→ **WHAT NEEDS TO BE DONE**
Starting with the line containing "K77Q beside target D33, V37 and T51." and going on through the line containing "Scientist: What does F58L/F60N do?", return the lines of the data below exactly, and only those.

→ **SUPPLIED RECORDS**
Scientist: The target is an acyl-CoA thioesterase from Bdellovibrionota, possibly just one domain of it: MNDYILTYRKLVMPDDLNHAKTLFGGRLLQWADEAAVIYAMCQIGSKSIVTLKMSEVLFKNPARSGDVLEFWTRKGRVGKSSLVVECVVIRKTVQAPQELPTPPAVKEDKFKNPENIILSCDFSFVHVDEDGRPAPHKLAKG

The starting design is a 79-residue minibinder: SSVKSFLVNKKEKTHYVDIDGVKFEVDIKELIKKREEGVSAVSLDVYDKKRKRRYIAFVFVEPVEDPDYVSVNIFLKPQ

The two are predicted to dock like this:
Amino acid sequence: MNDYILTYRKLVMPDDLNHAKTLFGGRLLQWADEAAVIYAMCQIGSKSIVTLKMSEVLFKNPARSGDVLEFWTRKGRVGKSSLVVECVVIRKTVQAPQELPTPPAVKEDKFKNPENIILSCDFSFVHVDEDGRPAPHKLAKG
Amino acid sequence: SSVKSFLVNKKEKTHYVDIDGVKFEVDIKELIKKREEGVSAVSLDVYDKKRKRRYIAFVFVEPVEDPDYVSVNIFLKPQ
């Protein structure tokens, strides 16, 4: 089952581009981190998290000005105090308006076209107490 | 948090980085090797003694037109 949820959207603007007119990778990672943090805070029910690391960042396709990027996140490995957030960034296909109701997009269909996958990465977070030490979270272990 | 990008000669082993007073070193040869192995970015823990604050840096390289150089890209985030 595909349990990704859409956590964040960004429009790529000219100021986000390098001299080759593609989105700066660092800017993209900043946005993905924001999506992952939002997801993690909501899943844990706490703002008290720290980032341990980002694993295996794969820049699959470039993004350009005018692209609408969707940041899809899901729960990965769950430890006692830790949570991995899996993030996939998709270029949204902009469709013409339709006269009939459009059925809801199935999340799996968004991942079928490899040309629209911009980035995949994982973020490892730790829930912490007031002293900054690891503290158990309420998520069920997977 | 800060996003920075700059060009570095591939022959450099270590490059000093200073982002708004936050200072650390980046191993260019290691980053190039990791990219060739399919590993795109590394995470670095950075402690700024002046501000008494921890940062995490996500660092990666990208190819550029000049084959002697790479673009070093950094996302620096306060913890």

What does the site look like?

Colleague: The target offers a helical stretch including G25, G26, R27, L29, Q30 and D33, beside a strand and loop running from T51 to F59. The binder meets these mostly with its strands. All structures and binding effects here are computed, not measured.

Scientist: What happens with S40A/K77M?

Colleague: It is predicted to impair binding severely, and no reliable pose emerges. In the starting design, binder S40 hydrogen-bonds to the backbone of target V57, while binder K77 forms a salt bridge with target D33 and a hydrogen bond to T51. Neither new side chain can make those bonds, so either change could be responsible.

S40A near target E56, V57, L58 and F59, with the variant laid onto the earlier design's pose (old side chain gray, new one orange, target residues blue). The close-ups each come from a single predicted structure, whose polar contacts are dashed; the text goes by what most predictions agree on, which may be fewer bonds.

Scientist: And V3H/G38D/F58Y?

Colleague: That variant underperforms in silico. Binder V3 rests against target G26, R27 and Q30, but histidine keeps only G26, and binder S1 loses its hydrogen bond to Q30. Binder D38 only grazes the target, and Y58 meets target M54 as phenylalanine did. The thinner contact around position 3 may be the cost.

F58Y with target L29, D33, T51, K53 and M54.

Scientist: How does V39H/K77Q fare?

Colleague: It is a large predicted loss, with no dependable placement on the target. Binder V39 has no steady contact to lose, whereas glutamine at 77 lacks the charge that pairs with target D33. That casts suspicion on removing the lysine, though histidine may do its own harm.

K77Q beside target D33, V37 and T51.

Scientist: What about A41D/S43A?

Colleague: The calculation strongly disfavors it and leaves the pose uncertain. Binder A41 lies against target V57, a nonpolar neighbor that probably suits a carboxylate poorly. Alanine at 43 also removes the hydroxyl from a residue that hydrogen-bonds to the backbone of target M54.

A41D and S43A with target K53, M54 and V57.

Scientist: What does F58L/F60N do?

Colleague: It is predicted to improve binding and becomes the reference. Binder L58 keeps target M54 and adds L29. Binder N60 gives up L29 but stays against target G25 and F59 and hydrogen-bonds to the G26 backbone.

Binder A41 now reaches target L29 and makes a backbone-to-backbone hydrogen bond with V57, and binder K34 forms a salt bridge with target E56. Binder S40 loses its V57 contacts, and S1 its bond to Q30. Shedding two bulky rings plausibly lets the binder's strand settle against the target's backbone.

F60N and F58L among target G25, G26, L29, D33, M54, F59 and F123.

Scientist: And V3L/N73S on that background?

...

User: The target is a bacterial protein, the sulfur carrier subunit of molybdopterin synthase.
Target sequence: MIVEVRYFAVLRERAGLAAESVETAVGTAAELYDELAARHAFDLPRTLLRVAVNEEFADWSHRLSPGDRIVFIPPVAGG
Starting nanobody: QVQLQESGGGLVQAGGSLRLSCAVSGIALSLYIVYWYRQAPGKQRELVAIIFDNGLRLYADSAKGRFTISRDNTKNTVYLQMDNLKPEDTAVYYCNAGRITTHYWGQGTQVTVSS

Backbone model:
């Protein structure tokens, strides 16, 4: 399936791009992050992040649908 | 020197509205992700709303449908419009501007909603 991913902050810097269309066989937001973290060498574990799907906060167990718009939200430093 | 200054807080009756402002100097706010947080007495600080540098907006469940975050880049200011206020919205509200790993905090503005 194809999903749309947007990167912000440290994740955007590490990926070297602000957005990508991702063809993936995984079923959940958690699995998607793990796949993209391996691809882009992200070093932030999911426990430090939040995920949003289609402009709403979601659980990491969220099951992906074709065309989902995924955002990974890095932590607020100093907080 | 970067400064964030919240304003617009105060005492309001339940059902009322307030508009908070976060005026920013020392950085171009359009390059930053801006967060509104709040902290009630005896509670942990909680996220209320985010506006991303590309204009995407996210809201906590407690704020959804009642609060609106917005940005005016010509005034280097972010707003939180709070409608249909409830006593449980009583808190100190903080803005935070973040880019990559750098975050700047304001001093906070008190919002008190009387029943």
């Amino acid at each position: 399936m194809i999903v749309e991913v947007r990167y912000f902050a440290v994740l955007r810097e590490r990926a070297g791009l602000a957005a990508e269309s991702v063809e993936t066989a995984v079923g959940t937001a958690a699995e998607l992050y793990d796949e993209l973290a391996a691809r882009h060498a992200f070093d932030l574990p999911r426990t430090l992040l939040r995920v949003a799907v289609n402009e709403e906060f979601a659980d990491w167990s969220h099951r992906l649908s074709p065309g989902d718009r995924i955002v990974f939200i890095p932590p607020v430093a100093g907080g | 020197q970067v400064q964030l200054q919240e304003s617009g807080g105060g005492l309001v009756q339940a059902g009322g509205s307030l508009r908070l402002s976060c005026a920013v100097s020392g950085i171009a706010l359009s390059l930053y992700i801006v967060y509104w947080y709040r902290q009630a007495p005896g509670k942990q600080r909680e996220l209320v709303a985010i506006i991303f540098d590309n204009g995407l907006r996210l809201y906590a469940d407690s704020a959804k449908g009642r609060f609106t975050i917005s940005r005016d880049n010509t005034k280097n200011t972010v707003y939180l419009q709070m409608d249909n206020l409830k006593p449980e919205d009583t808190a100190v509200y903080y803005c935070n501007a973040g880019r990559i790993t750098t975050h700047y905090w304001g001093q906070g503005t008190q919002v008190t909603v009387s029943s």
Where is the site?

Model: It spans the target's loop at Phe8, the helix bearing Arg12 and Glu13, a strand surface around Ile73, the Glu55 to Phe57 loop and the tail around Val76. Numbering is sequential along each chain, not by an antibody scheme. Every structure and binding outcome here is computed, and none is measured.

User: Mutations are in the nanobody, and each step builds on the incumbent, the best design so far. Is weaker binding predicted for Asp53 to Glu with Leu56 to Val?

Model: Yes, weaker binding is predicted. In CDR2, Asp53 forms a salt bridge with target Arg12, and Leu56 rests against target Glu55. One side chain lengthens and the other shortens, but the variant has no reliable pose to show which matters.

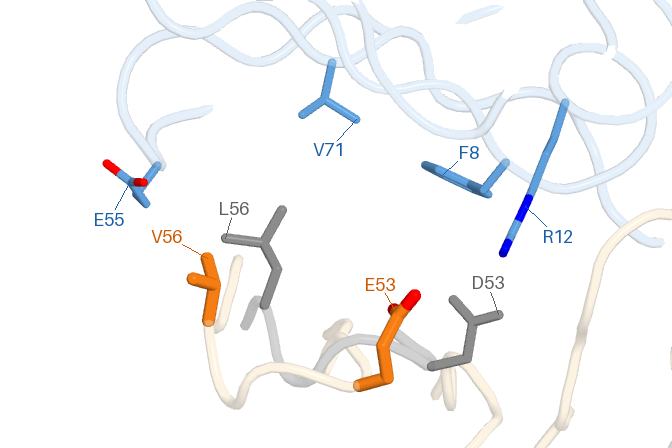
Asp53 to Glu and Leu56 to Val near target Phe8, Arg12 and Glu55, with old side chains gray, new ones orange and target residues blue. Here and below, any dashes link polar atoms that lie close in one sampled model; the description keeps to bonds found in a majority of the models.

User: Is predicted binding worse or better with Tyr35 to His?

...

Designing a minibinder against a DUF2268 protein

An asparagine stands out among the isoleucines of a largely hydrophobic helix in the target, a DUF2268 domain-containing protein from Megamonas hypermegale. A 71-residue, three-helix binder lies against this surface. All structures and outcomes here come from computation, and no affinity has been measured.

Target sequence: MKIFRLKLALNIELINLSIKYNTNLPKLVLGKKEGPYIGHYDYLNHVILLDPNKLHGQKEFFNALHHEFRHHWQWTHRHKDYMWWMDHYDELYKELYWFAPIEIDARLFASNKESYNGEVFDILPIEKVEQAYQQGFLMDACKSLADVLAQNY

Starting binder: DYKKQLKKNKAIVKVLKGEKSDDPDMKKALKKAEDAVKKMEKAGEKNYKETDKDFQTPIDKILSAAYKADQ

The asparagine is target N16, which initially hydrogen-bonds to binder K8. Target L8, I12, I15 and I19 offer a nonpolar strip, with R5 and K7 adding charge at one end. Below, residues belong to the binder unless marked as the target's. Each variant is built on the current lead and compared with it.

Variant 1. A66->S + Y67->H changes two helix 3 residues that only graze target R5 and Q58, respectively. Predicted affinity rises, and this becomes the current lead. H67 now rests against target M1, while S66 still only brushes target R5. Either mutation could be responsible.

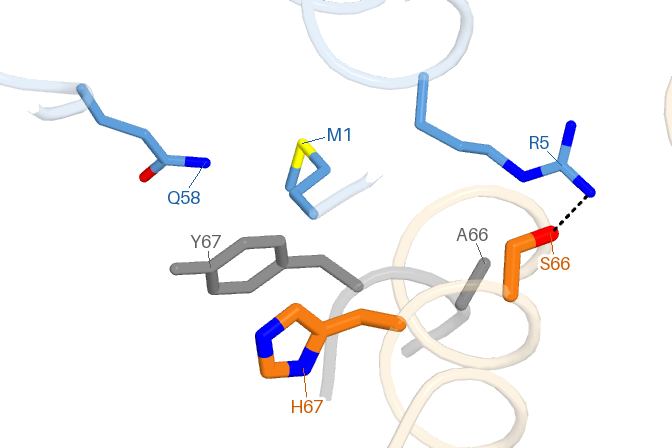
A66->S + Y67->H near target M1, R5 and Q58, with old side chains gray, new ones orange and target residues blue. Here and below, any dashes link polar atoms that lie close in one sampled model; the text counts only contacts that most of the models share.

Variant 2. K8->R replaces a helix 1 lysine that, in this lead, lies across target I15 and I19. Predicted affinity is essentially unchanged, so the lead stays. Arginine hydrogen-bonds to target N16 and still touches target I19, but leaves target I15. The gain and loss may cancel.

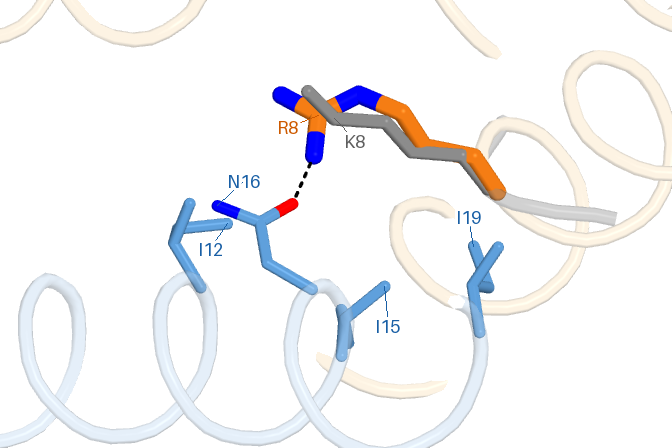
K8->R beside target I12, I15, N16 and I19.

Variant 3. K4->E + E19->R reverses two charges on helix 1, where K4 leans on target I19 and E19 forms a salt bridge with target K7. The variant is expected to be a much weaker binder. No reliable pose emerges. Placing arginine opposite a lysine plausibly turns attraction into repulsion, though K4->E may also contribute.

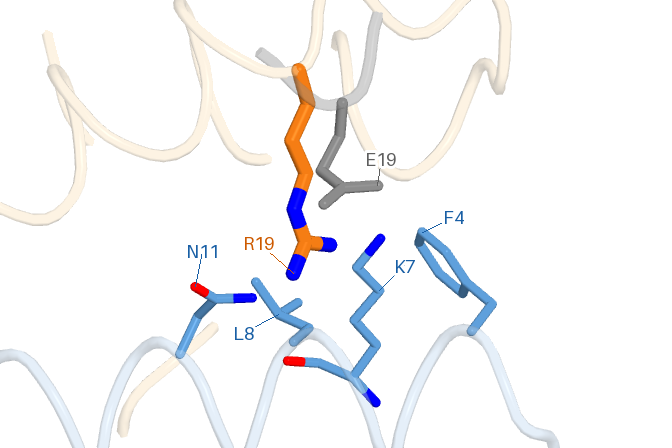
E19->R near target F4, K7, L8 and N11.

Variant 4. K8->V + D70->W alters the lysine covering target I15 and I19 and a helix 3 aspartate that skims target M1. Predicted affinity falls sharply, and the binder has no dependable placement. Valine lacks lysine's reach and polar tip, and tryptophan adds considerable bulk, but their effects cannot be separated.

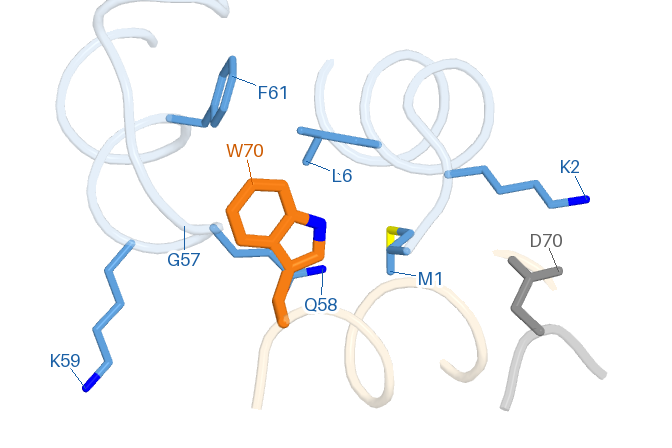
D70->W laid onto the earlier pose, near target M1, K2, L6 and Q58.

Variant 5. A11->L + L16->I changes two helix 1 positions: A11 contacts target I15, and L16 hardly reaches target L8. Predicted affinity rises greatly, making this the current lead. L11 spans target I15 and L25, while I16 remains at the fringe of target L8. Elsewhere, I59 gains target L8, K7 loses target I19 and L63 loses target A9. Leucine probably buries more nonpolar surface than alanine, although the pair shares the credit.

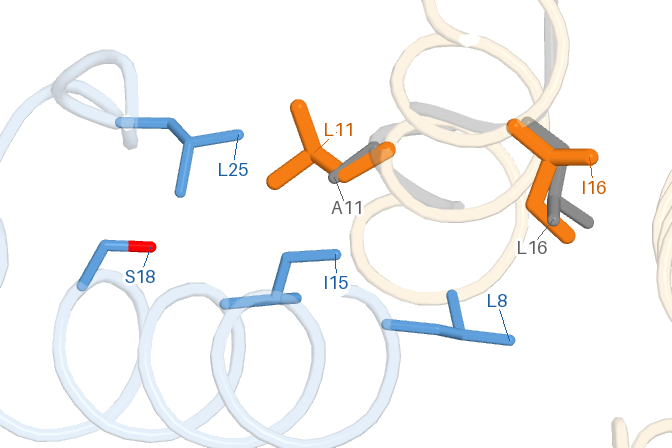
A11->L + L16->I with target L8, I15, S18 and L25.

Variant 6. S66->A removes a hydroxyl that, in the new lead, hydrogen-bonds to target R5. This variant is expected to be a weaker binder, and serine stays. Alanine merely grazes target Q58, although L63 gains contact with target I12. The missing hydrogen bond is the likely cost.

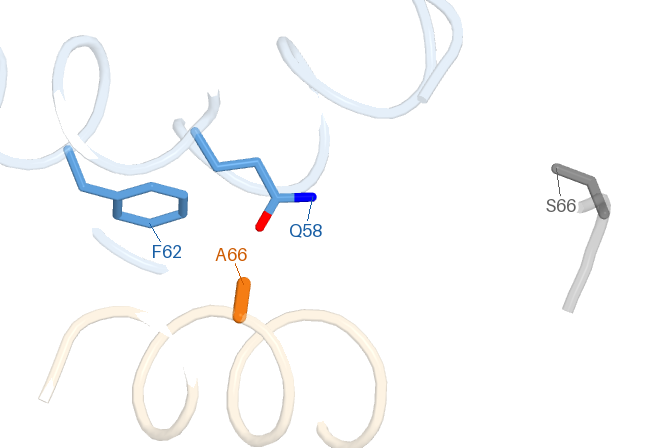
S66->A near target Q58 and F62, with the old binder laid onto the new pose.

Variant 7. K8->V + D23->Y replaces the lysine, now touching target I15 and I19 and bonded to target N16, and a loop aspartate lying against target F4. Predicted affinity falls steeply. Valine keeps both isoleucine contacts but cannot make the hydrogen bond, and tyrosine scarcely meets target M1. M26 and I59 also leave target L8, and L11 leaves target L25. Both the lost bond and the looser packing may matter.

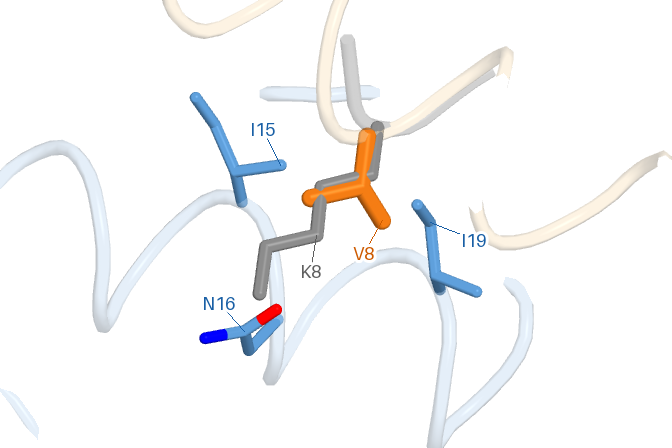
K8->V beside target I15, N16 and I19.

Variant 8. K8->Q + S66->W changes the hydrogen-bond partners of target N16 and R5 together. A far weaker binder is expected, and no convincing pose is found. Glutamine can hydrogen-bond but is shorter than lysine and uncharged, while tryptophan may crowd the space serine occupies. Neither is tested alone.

→ **ANSWER BOX**
K77Q beside target D33, V37 and T51.

Scientist: What about A41D/S43A?

Colleague: The calculation strongly disfavors it and leaves the pose uncertain. Binder A41 lies against target V57, a nonpolar neighbor that probably suits a carboxylate poorly. Alanine at 43 also removes the hydroxyl from a residue that hydrogen-bonds to the backbone of target M54.

A41D and S43A with target K53, M54 and V57.

Scientist: What does F58L/F60N do?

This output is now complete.